For phase transitions in dissipative quantum impurity models, the existence of a quantum-to-classical correspondence has been discussed extensively. We introduce a variational matrix product state approach involving an optimized boson basis, rendering possible high-accuracy numerical studies across the entire phase diagram. For the sub-Ohmic spin-boson model with a power-law bath spectrum $\propto {\omega }^s$, we confirm classical mean-field behavior for $s<1/2$, correcting earlier numerical renormalization-group results. We also provide the first results for an $XY$-symmetric model of a spin coupled to two competing bosonic baths, where we find a rich phase diagram, including both critical and strong-coupling phases for $s<1$, different from that of classical spin chains.
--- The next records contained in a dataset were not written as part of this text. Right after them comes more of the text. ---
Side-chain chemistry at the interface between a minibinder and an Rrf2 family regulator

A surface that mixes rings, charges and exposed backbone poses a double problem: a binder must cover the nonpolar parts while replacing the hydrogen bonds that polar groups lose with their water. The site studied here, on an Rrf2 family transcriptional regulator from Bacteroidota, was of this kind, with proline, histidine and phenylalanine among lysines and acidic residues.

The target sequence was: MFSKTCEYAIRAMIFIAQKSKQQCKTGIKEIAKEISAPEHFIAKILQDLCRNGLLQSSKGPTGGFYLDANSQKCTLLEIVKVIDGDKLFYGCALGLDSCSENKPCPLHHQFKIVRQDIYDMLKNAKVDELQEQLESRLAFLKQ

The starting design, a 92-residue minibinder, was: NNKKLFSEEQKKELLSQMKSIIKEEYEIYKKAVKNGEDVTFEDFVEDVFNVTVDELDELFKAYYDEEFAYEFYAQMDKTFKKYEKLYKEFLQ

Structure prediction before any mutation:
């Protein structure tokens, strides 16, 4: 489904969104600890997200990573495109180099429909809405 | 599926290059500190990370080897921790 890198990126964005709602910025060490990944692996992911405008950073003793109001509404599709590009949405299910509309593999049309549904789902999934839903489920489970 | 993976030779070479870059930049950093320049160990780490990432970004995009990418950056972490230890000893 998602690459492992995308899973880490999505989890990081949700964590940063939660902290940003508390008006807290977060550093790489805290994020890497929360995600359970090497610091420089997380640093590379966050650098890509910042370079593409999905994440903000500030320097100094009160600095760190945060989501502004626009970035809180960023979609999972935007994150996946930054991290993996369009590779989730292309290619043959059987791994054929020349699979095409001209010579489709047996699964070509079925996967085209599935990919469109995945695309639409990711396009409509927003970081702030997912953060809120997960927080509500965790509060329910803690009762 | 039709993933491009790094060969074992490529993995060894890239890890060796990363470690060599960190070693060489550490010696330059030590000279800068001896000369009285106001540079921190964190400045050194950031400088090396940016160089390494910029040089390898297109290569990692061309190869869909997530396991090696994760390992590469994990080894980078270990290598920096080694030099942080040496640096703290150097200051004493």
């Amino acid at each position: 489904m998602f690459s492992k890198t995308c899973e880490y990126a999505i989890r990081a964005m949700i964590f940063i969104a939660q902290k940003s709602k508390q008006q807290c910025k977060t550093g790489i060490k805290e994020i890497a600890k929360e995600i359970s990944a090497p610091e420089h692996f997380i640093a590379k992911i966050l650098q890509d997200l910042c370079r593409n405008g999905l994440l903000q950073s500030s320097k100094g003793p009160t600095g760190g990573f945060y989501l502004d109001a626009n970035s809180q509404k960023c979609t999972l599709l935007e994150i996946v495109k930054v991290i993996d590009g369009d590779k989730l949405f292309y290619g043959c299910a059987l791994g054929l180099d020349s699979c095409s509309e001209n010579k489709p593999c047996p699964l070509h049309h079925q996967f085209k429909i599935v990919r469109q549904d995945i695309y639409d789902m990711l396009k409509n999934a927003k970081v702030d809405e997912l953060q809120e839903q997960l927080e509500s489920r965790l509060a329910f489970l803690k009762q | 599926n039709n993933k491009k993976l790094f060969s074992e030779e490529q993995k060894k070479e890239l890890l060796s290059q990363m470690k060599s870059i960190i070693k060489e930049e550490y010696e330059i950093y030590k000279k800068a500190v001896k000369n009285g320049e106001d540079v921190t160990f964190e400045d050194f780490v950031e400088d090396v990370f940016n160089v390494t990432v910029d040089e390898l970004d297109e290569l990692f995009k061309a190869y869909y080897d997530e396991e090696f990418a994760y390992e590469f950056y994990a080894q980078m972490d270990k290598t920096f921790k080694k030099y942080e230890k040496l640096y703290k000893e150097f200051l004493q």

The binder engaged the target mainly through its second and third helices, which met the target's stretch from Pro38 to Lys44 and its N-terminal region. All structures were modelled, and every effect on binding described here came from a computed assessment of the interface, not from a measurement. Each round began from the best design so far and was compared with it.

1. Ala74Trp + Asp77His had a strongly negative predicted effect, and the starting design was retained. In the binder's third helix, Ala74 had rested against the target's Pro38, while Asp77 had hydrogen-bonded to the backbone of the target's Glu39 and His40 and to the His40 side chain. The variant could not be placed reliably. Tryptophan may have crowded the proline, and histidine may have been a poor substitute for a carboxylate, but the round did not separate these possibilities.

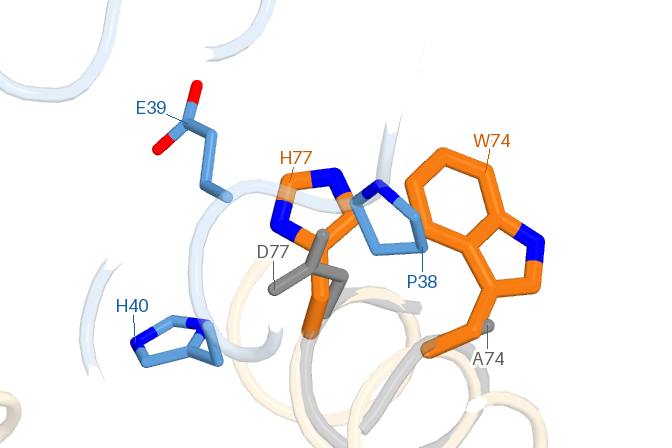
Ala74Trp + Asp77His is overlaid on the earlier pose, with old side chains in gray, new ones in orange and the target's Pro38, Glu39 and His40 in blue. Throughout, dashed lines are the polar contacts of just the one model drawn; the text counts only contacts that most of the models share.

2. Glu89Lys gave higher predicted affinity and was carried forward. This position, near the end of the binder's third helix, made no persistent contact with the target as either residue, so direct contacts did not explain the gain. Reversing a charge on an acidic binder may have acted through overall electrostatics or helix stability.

This illustrates that symmetries are decisive for whether or not a quantum-to-classical correspondence exists.

Figure 1

Depiction of the MPS Eq. (4), with each $A$-matrix expressed in an optimal boson basis via $A=\tilde{A}V$ [Eq. (5)].

Figure 2

VMPS results for the order parameter of SBM1 near criticality. (a) $⟨{\sigma }_x⟩$ vs ($\alpha -{\alpha }_c$) at $h_x=0$, and (b) $⟨{\sigma }_x⟩$ vs $h_x$ at $\alpha ={\alpha }_c$, on linear plots (insets) or log-log plots (main panels). Dashed lines are power-law fits in the ranges between the vertical marks. (c),(d) Comparison of the exponents $\beta$ and $\delta$ for different $s$ obtained from the VMPS method, NRG studies [4], mean-field theory, and, in (d), the exact hyperscaling result $\delta =(1+s)/(1-s)$ which applies for $s>1/2$. (See also 18, Fig. S7).

Figure 3

(a) Phase diagram of SBM2 in the $s\mathrm{\text{−}}\alpha$ plane for $\overrightarrow{h}=0$, with dissipation strength $\alpha \equiv {\alpha }_x={\alpha }_y$. The critical phase only exists for $s^{*}<s<1$, and its boundary ${\alpha }_c\to \infty$ for $s\to 1^{-}$. (Ref. 18 describes the determination of the phase boundary and gives a 3D sketch of the $s\mathrm{\text{−}}\alpha \mathrm{\text{−}}{h}_z$ phase diagram, see Fig. S8.) (b) Tranverse-field response of SBM2, $⟨{\sigma }_z⟩\propto h_z^{1/{\delta }^{\prime }}$, for four choices of $s$ and $\alpha$, showing free (diamonds), critical (squares) and localized (triangles, circles) behavior.

Figure 4

Schematic RG flow for SBM2 in the $\alpha \mathrm{\text{−}}{h}_z$ plane ($h_x=h_y=0$). The thick lines correspond to a continuous QPT; the full (open) circles are stable (unstable) fixed points, for labels see text. (a) $s^{*}<s<1$: CR is reached for small $\alpha$ and $h_z=0$, it is separated from $L$ by a QPT controlled by the multicritical QC1 fixed point. Equation (6) implies that CR is located at ${\alpha }^{*}=1-s+\mathcal{O}[(1-s{)}^2]$. For finite $h_z$, a QPT between $D$ and $L$ occurs, controlled by QC2. (b) $0<s<s^{*}$: both CR and QC1 have disappeared, such that the only transition is between $D$ and $L$.